Exercise description: Leaving out pictures, output exactly the lines below from the one that has "Weaker. There are" through the one that has "A regression. A", and nothing else.

Records from a data source:
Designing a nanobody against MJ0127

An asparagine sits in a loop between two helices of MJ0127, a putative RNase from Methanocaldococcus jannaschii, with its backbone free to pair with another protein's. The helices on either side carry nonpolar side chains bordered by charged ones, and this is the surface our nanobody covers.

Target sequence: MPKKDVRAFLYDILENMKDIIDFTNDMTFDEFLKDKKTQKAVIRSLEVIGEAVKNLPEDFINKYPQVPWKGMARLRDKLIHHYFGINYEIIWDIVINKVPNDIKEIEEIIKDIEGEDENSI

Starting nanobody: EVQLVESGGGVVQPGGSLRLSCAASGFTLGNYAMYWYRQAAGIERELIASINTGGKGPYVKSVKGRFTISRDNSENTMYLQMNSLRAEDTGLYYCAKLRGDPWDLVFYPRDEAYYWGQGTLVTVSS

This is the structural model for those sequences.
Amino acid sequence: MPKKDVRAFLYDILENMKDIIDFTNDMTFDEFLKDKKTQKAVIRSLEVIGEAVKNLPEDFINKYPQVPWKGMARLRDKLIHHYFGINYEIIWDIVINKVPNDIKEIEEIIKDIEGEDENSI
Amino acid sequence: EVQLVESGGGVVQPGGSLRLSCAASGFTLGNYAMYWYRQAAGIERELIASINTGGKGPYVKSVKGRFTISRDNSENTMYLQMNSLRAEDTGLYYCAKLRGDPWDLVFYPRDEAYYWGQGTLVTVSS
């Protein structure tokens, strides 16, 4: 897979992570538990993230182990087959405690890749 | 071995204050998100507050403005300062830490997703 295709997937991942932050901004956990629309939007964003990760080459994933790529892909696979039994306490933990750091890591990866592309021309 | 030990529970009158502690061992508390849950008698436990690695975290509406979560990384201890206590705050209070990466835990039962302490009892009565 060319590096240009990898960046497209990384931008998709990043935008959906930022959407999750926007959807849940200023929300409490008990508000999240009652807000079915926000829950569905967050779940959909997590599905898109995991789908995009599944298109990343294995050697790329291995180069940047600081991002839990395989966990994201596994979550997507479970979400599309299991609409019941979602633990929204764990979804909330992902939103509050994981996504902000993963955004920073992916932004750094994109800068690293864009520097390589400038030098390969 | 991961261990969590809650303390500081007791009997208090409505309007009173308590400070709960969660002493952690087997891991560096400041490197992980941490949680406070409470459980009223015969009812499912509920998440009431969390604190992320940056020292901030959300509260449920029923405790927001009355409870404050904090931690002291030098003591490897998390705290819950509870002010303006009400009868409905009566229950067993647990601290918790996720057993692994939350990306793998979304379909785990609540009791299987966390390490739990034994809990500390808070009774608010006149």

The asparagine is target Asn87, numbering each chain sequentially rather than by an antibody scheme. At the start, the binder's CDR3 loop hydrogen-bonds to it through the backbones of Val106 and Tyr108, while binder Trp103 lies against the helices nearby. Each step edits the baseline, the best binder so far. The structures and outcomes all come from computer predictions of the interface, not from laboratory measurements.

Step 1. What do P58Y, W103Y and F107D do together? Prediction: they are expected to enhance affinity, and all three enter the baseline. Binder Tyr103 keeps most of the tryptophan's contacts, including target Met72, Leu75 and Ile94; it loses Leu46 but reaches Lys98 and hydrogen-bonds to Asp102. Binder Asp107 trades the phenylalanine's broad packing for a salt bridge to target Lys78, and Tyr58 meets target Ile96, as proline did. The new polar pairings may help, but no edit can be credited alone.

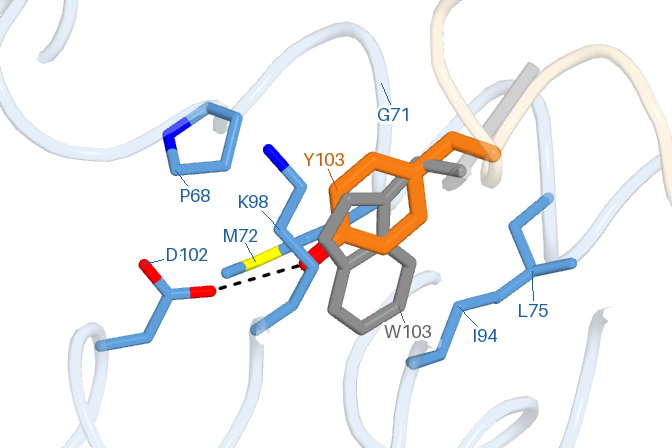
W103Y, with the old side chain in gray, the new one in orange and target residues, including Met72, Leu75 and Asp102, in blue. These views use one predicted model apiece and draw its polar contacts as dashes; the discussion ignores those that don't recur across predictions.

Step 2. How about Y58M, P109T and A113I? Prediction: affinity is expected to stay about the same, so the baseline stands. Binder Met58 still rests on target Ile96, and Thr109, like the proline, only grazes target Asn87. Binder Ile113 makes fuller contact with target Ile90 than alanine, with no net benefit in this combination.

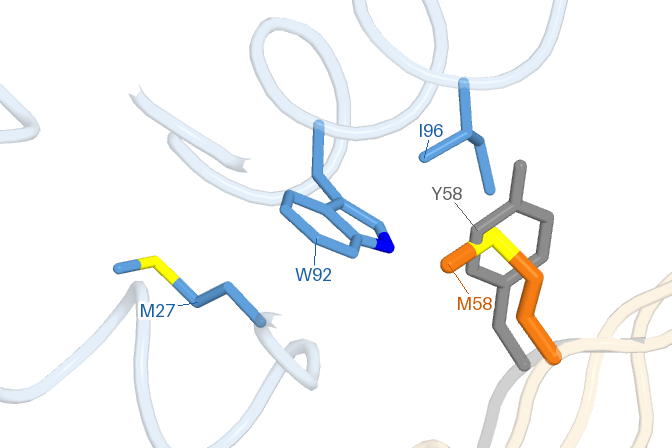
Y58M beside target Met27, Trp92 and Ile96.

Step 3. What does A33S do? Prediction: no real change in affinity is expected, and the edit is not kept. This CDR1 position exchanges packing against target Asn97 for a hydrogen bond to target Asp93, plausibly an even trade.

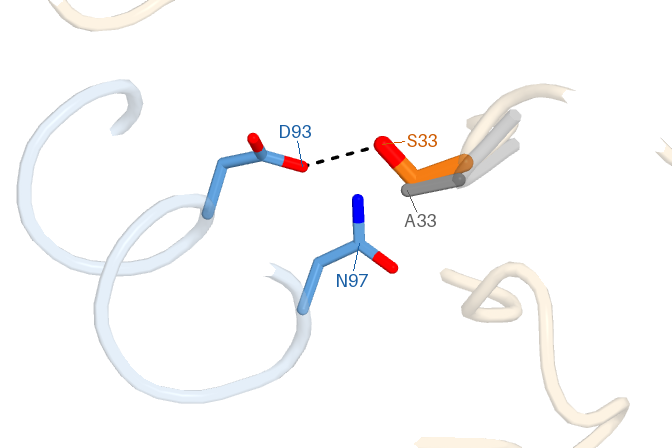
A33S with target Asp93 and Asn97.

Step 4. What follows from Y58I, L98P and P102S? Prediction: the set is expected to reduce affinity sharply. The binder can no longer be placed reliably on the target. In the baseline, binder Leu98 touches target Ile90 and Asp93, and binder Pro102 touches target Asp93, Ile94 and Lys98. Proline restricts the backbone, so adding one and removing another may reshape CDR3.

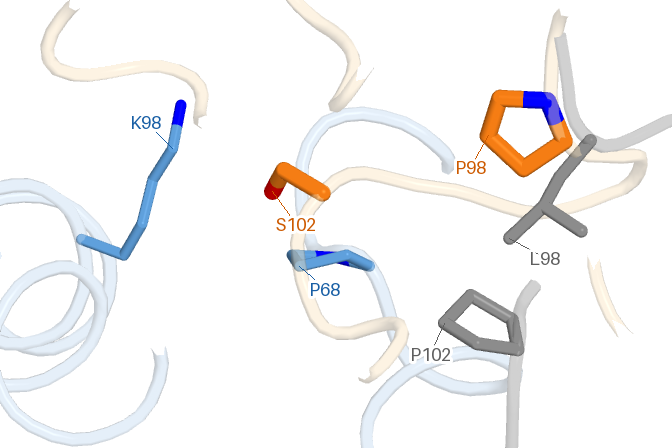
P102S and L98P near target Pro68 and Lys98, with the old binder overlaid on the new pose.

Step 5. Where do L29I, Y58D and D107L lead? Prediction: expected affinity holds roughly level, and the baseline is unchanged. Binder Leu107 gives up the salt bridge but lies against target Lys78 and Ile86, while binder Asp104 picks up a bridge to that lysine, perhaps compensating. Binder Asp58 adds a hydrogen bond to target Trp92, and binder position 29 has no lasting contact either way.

* * *

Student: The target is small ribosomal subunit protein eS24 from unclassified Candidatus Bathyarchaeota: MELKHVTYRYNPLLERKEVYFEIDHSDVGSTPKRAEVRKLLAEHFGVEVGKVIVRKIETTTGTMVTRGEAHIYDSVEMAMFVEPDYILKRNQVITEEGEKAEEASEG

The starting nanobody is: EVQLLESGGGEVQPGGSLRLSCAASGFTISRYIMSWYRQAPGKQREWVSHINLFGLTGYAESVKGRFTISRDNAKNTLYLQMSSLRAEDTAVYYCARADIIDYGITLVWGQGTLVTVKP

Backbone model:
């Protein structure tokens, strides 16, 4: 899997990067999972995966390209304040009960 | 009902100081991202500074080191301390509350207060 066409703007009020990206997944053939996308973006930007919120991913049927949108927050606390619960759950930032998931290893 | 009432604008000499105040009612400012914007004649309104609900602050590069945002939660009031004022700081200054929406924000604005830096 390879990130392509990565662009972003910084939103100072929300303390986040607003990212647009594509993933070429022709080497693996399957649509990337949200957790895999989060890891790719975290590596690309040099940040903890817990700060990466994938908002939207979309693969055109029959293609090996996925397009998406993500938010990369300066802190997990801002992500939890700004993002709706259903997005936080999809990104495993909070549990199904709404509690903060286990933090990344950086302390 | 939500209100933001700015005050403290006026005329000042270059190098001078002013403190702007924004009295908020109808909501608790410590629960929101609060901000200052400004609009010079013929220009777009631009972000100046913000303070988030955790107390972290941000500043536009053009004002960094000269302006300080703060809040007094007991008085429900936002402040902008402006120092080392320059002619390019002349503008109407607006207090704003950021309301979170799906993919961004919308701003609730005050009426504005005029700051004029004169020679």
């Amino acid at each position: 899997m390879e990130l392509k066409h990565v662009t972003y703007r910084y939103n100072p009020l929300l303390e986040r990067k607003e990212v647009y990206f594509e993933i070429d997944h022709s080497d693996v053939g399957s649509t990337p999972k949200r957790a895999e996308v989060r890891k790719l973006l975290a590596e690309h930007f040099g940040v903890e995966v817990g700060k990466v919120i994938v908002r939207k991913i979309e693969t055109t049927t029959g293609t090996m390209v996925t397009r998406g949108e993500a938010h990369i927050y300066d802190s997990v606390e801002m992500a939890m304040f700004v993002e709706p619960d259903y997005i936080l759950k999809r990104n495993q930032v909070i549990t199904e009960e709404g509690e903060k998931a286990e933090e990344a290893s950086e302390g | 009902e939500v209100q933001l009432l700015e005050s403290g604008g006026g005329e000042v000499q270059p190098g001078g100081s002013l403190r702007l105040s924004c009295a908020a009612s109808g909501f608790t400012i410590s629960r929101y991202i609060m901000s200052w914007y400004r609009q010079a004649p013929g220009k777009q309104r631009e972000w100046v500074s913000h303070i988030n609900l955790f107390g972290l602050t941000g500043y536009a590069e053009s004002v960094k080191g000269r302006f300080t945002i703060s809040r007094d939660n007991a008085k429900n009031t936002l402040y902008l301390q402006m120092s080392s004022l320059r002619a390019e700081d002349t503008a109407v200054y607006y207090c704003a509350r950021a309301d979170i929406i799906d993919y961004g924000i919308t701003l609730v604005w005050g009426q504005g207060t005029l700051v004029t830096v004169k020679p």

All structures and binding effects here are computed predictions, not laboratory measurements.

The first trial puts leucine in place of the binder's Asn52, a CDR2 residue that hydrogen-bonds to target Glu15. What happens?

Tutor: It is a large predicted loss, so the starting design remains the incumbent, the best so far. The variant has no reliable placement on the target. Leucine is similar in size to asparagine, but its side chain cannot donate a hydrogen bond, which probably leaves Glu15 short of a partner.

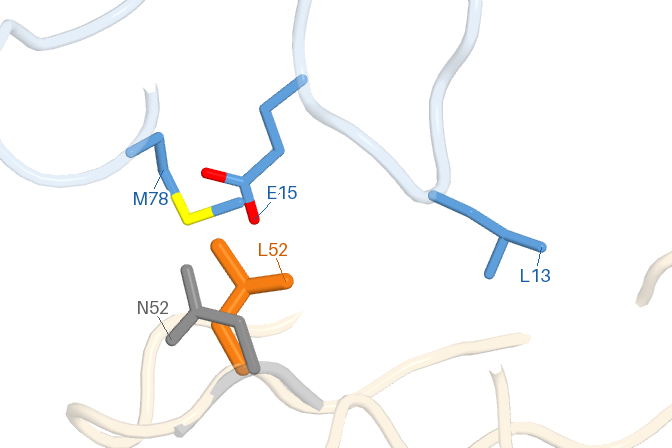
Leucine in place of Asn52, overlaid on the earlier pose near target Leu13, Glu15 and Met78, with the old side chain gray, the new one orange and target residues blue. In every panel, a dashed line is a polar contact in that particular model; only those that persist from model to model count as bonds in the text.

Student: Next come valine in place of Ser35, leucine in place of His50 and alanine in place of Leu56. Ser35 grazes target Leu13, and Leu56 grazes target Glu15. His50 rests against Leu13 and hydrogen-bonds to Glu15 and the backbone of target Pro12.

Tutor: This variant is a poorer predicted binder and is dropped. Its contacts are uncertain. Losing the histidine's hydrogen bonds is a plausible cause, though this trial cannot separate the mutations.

--

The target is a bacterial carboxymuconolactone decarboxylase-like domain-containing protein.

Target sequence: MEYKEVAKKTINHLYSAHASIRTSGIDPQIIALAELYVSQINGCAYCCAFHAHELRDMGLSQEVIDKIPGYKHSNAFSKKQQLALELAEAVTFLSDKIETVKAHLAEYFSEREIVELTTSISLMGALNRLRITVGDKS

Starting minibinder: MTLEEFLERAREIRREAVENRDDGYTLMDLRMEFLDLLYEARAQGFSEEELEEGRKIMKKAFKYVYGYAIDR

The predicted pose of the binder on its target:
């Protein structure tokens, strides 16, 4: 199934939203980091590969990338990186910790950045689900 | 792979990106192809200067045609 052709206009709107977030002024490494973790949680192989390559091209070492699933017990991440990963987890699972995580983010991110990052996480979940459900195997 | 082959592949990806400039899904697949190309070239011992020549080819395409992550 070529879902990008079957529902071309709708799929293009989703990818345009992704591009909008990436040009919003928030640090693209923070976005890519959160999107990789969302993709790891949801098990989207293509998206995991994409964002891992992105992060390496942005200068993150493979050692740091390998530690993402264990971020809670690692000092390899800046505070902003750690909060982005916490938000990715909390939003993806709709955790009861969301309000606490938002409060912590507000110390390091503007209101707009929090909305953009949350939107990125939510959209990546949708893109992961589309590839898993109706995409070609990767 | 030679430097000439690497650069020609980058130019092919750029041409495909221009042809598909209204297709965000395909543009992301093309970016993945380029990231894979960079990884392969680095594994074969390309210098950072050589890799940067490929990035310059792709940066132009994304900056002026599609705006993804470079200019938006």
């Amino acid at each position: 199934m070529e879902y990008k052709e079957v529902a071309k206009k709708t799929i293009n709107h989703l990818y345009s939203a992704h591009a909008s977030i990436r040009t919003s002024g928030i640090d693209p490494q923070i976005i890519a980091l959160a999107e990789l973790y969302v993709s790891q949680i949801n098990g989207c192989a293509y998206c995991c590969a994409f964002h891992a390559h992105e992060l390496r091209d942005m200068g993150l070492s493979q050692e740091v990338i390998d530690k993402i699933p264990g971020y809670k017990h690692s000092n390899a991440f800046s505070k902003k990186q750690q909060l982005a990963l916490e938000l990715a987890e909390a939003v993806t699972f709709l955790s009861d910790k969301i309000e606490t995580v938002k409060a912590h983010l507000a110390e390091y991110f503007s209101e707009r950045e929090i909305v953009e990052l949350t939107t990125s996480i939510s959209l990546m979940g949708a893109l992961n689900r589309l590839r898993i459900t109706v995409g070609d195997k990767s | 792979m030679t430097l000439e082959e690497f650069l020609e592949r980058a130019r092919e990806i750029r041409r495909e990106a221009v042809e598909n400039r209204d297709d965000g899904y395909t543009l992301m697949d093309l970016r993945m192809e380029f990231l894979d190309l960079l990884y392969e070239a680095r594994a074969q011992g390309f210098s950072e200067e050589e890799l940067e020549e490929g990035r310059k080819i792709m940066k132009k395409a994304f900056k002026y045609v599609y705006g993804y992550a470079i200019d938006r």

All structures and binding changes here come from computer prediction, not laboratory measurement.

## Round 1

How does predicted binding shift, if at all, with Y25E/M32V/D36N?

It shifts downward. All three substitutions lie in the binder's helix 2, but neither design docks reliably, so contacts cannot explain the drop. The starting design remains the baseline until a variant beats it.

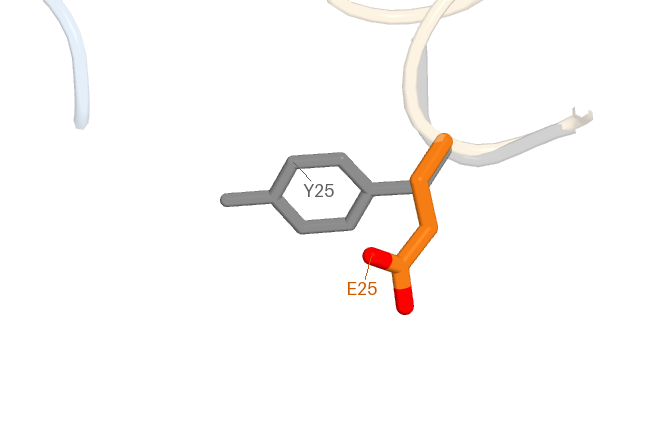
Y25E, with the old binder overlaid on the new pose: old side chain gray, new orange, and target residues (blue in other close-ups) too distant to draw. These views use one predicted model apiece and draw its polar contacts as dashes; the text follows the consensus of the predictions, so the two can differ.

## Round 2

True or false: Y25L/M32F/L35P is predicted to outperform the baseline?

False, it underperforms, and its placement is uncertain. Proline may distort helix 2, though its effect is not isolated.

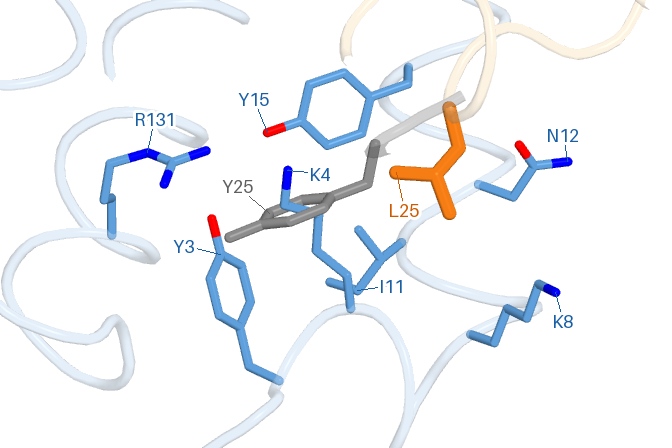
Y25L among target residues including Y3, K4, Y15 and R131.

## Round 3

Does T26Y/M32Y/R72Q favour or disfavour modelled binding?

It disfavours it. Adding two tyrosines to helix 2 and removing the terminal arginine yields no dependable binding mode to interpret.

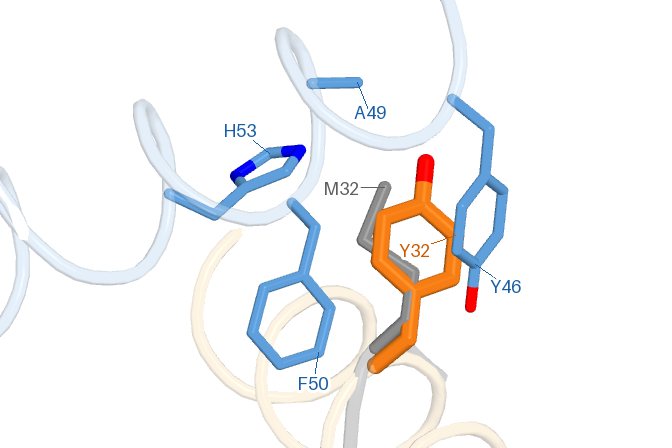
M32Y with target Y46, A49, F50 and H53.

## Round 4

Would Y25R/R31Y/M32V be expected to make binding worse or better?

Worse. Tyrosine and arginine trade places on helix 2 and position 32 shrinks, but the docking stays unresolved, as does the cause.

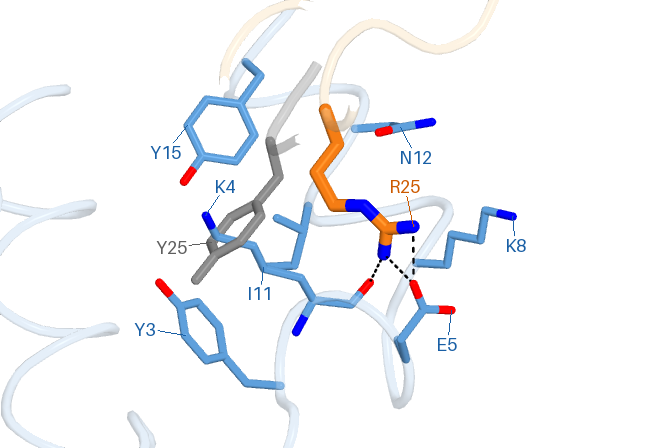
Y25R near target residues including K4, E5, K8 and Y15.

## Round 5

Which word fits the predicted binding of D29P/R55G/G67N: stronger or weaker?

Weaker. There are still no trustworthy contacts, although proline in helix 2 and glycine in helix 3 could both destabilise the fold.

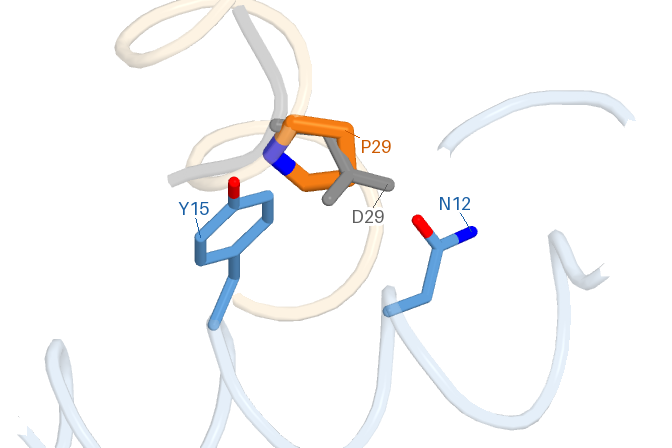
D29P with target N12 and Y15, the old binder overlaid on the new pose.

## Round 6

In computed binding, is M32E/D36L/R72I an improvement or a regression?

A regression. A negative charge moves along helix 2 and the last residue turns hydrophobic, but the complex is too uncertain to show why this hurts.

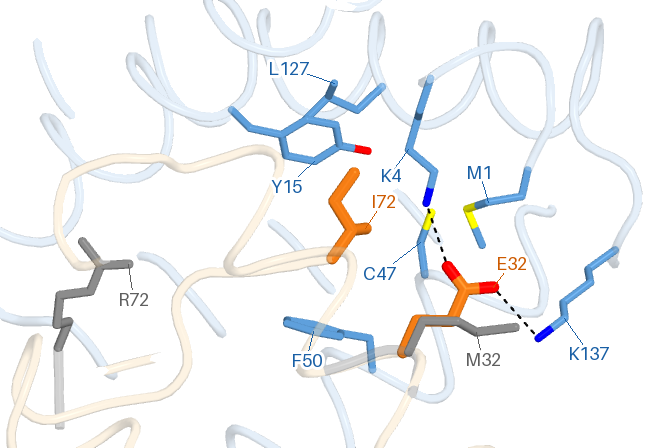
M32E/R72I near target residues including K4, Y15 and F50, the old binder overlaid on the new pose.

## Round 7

Problem solution:
Weaker. There are still no trustworthy contacts, although proline in helix 2 and glycine in helix 3 could both destabilise the fold.

D29P with target N12 and Y15, the old binder overlaid on the new pose.

## Round 6

In computed binding, is M32E/D36L/R72I an improvement or a regression?

A regression. A negative charge moves along helix 2 and the last residue turns hydrophobic, but the complex is too uncertain to show why this hurts.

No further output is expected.